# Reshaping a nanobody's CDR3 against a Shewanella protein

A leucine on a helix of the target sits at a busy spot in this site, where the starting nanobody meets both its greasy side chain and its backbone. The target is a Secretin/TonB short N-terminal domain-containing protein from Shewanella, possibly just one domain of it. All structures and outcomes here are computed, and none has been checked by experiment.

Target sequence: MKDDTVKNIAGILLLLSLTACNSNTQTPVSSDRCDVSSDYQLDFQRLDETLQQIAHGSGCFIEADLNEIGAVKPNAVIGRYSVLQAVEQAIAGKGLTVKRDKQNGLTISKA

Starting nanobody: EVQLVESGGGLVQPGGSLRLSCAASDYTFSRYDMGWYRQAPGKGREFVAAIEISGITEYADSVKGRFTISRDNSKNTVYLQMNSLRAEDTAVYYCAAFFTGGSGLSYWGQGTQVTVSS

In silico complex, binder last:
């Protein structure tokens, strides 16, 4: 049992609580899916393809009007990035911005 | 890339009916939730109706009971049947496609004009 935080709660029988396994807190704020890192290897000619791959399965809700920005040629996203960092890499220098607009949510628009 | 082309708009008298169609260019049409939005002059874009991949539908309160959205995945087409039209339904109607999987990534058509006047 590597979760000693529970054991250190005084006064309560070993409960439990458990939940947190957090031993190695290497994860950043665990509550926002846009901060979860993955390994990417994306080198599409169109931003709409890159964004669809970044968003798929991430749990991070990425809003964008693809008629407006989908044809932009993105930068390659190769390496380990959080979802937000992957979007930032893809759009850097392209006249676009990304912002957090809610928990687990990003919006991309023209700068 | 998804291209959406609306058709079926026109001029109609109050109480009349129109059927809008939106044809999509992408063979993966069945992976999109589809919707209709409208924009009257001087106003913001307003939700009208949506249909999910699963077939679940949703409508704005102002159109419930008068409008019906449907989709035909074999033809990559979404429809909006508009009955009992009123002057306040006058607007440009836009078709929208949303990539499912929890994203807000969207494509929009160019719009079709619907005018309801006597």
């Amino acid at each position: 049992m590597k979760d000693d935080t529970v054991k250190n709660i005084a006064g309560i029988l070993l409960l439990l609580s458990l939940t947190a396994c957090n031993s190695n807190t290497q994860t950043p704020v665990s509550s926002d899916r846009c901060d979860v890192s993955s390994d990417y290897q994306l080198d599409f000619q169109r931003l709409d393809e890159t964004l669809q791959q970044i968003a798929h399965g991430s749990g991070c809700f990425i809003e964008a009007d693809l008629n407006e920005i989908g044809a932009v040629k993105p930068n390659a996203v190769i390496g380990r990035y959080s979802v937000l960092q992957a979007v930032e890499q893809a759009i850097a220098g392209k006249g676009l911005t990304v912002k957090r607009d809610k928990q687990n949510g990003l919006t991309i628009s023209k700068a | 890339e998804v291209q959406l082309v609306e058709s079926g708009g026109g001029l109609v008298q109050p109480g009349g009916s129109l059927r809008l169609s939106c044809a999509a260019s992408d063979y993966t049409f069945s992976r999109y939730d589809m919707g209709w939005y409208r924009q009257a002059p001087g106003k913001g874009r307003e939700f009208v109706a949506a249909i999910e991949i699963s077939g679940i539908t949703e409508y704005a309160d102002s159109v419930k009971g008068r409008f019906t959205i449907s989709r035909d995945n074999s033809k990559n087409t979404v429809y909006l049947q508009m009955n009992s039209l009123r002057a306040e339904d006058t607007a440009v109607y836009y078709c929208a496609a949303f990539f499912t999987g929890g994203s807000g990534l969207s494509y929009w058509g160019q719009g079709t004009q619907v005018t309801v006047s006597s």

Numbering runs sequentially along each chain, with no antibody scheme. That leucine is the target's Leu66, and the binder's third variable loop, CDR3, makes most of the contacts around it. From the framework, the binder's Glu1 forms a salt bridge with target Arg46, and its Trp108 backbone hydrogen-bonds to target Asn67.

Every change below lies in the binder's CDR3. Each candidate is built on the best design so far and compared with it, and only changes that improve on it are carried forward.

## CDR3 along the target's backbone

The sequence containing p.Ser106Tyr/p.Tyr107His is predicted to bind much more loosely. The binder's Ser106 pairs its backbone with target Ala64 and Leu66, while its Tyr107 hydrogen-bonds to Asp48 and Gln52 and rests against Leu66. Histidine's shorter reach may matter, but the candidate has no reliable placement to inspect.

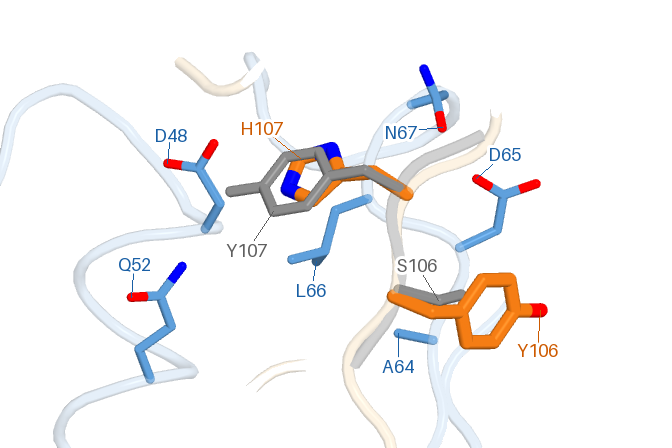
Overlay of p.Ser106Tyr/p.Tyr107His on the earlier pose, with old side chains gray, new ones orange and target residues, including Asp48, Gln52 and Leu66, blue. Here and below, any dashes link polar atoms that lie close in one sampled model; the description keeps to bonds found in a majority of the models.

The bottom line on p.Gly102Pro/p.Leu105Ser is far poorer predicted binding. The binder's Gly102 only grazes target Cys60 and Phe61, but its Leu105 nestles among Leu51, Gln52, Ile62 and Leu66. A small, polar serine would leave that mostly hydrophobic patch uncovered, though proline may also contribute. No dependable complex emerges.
····················
Aim of the exercise
List every line from the entries above in which "Shewanella" appears.

Exercise response
# Reshaping a nanobody's CDR3 against a Shewanella protein
A leucine on a helix of the target sits at a busy spot in this site, where the starting nanobody meets both its greasy side chain and its backbone. The target is a Secretin/TonB short N-terminal domain-containing protein from Shewanella, possibly just one domain of it. All structures and outcomes here are computed, and none has been checked by experiment.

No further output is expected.